当協会では、本文書の目的に賛同しつつ、今後の検討にあたっては、民間保険会社の意見を十分に考慮するなど、丁寧な議論が行われるよう要望しました。
<当協会意見概要>
- 本文書の目的である、保険会社や監督者の気候変動に対する認識を高めることに賛成。
- 他方、本文書の確定等にあたっては、各国の金融・保険市場の特性、地理的環境等を十分に考慮すべき。また、実際の規制・監督対象となる可能性のある民間保険会社の意見を十分に考慮すべき。
- 本文書が意図せざる影響を生みださないよう配慮すべき。たとえば、市場や実体経済との相互作用や経済活動全体への影響、他業界の検討内容との整合性等の大局的な観点から、慎重な議論が必要。
- TCFD提言(※3)は「情報開示の指針」であり、必ずしも化石燃料エネルギー関連企業に対する投融資や保険引受に関する情報を、一律に開示することを求めているものではないことに留意するべき。
- 気候変動のシステミックリスクとしての言及について、保険会社にとっては毎年の引受条件の見直し、及び再保険等の活用により、リスク管理を行使出来ることから、現状では直ちにシステミックリスクへ直結するものではないと理解している。また、リスクの種類や波及経路を具体的に示さないまま、システミックリスクとして言及するのは時期尚早である。今後気候変動をシステミックリスクとして言及する際には、論拠を正確に示す、その参照事項を明記する等、丁寧な議論が行われることを期待する。
- 「高炭素資産リスク」との用語について、定義が曖昧なままに係る資産の把握手法につき、特定の指数を推奨しているかのような表現を用いることは誤解を招く恐れがある。
IAISは、今回の市中協議に寄せられた意見を参考に検討を進め、2018年7月までに本文書の完成を予定しています。
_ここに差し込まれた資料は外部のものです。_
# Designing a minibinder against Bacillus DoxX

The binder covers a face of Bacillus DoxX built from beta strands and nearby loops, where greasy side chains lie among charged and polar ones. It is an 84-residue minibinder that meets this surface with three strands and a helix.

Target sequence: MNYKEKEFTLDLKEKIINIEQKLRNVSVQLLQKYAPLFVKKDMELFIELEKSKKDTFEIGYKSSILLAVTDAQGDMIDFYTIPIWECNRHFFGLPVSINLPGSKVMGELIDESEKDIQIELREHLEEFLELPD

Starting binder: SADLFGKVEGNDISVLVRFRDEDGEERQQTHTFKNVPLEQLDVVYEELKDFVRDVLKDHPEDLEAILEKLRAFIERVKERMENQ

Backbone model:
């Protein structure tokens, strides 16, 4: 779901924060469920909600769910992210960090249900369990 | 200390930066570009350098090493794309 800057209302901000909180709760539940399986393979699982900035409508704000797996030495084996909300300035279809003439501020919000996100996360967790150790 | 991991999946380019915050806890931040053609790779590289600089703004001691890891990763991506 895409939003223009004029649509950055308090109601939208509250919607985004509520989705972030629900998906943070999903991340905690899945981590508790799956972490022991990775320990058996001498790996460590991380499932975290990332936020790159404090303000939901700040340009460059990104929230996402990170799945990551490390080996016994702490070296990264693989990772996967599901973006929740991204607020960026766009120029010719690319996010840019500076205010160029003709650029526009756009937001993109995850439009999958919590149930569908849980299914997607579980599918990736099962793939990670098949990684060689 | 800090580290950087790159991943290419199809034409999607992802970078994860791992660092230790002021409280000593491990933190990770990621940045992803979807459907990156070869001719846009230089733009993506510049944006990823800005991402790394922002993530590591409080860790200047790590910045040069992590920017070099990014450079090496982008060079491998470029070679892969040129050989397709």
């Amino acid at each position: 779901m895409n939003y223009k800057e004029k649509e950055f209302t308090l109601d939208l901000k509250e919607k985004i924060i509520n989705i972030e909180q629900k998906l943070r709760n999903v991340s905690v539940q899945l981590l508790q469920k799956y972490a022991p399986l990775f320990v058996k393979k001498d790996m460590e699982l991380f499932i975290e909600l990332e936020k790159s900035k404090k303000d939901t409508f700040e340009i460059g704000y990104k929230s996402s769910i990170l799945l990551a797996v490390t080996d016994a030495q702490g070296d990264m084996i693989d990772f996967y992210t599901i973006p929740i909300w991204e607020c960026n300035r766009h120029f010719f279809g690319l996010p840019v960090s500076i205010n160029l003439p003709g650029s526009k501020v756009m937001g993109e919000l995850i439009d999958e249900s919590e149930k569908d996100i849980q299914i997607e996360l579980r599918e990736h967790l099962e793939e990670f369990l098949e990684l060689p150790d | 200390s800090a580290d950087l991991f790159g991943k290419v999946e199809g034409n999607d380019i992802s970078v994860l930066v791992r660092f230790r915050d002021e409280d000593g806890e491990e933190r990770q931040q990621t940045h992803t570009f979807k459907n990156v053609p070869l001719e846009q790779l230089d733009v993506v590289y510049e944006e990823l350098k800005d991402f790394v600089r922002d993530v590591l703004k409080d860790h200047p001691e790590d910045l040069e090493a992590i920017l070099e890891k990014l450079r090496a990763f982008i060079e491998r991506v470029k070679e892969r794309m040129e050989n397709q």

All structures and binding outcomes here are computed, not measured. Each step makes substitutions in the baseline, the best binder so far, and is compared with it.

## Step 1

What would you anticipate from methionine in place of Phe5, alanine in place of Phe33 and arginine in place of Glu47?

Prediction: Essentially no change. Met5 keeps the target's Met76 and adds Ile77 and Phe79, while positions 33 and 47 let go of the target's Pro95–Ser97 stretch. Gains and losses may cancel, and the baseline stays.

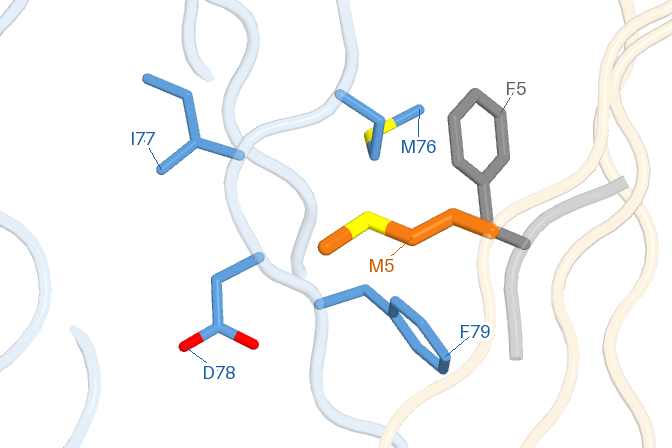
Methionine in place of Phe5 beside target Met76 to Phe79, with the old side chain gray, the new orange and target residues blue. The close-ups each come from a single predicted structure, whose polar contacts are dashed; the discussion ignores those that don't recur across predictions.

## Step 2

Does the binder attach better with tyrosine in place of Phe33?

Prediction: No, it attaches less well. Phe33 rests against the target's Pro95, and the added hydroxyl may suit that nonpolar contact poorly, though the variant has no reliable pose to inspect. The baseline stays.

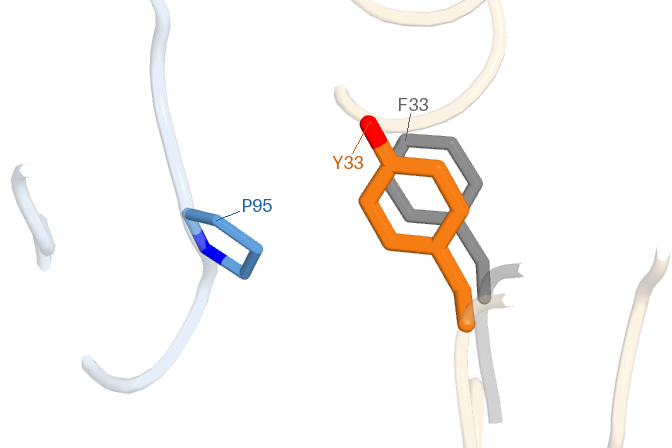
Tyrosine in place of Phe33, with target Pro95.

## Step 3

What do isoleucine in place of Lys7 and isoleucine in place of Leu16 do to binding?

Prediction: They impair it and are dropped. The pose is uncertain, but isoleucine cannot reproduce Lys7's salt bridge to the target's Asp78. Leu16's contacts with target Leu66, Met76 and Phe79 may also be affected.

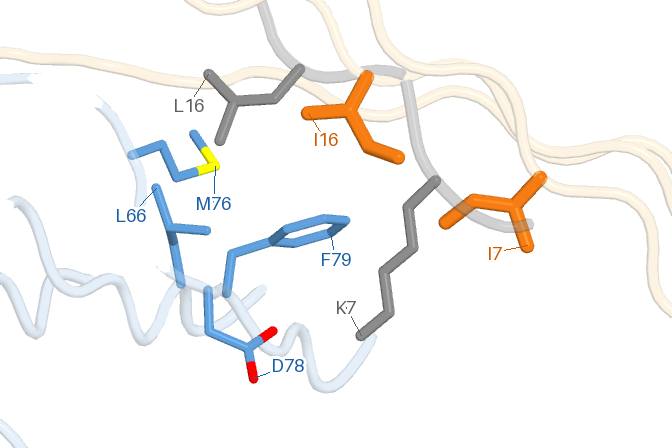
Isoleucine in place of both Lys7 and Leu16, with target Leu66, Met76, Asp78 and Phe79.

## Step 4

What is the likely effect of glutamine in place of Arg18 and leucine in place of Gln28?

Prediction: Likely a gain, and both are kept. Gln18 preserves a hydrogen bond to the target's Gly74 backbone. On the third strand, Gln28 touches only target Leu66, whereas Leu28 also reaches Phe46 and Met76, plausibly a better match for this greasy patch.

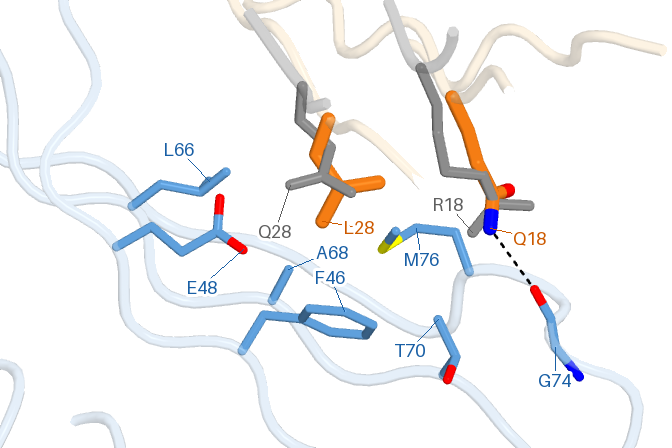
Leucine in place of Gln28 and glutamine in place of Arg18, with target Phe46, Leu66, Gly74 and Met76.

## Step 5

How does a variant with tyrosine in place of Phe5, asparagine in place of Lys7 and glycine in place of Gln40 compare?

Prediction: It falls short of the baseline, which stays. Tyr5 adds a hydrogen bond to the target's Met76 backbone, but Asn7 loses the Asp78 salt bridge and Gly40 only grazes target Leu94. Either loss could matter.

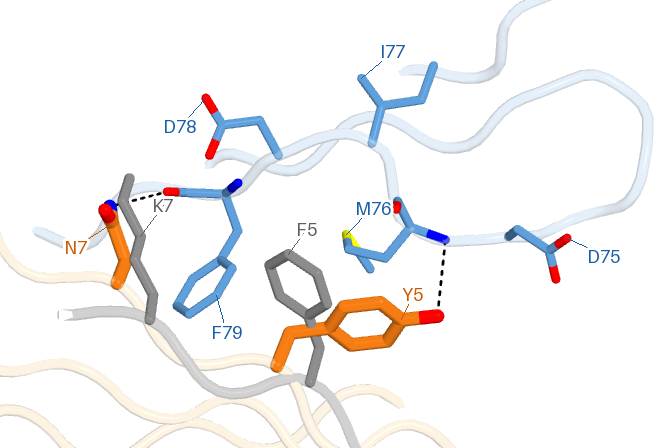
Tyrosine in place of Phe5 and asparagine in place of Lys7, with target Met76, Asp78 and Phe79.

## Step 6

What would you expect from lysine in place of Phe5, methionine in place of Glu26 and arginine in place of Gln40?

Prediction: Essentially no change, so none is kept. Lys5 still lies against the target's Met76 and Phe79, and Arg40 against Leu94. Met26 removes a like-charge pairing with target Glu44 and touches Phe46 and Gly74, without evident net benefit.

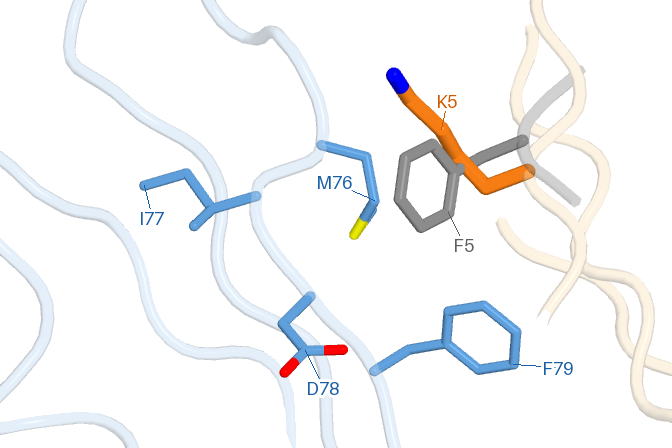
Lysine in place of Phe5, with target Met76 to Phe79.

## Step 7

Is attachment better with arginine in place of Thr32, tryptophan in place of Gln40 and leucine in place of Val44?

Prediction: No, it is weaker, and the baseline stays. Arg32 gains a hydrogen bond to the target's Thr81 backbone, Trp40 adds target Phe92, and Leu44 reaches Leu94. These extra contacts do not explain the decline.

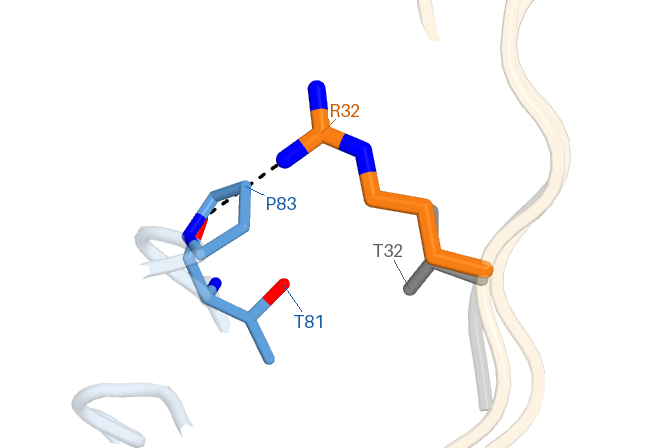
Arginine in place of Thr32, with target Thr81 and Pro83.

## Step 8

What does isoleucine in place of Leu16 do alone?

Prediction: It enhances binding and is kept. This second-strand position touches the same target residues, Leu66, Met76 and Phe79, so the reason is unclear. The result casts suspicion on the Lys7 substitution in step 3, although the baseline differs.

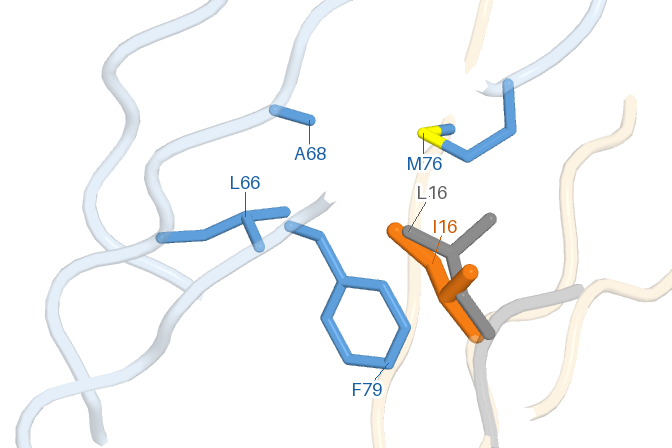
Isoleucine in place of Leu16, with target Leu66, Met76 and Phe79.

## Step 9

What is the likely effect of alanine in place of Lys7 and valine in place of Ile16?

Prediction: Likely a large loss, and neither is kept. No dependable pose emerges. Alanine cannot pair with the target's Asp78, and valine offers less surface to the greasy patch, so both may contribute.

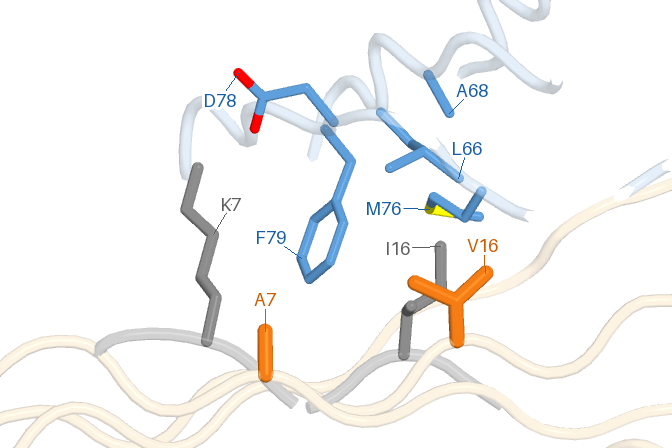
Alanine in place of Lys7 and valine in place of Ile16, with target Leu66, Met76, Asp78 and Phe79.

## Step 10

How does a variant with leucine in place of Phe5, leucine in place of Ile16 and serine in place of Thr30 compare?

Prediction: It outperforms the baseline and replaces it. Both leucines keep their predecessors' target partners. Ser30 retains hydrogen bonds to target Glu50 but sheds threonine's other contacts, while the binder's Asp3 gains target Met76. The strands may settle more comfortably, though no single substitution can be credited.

当協会は、IAISにおける国際保険監督基準策定の議論に積極的に参加しており、今後も関係国際機関等に対して本邦業界の意見を表明していきます。
(※1)保険監督者国際機構(IAIS)の概要
1994年に設立され、世界約150カ国・地域の保険監督当局(メンバー)で構成。主な活動は以下のとおり。
1)保険監督当局間の協力の促進
2)保険監督・規制に関する国際基準の策定および導入促進
3)メンバー国への教育訓練の実施
4)金融セクターの他業種の規制者等との協力
※日本からはメンバーとして金融庁が参加しており、当協会もステークホルダーとして積極的に関与する方針を掲げている。
(※2)イシューズ・ペーパー
IAISが作成する文書の一類型。扱うトピックの背景や現在行われている取組み、ケーススタディ等を提供し、規制・監督上の論点・課題を特定することを意図としている。説明を提供することが目的であり、監督者がその内容を実施することは期待されていない。ただし、基準策定に向けた準備として作成されることが多く、IAISによる今後の作業に関する推奨を含む場合がある。
(※3)TCFD提言
TCFDは、投資家や貸し手等が重要な気候変動関連リスクを理解する上で有用となる、任意かつ一貫性のある開示の枠組みを策定することを目的として、FSB(金融安定理事会)が2015年12月に設置した民間主導のタスクフォース。2017年7月に、気候変動関連財務情報の任意の開示の枠組みに関する最終報告書(Recommendations of the Task Force on Climate-related Financial Disclosure)を公表した。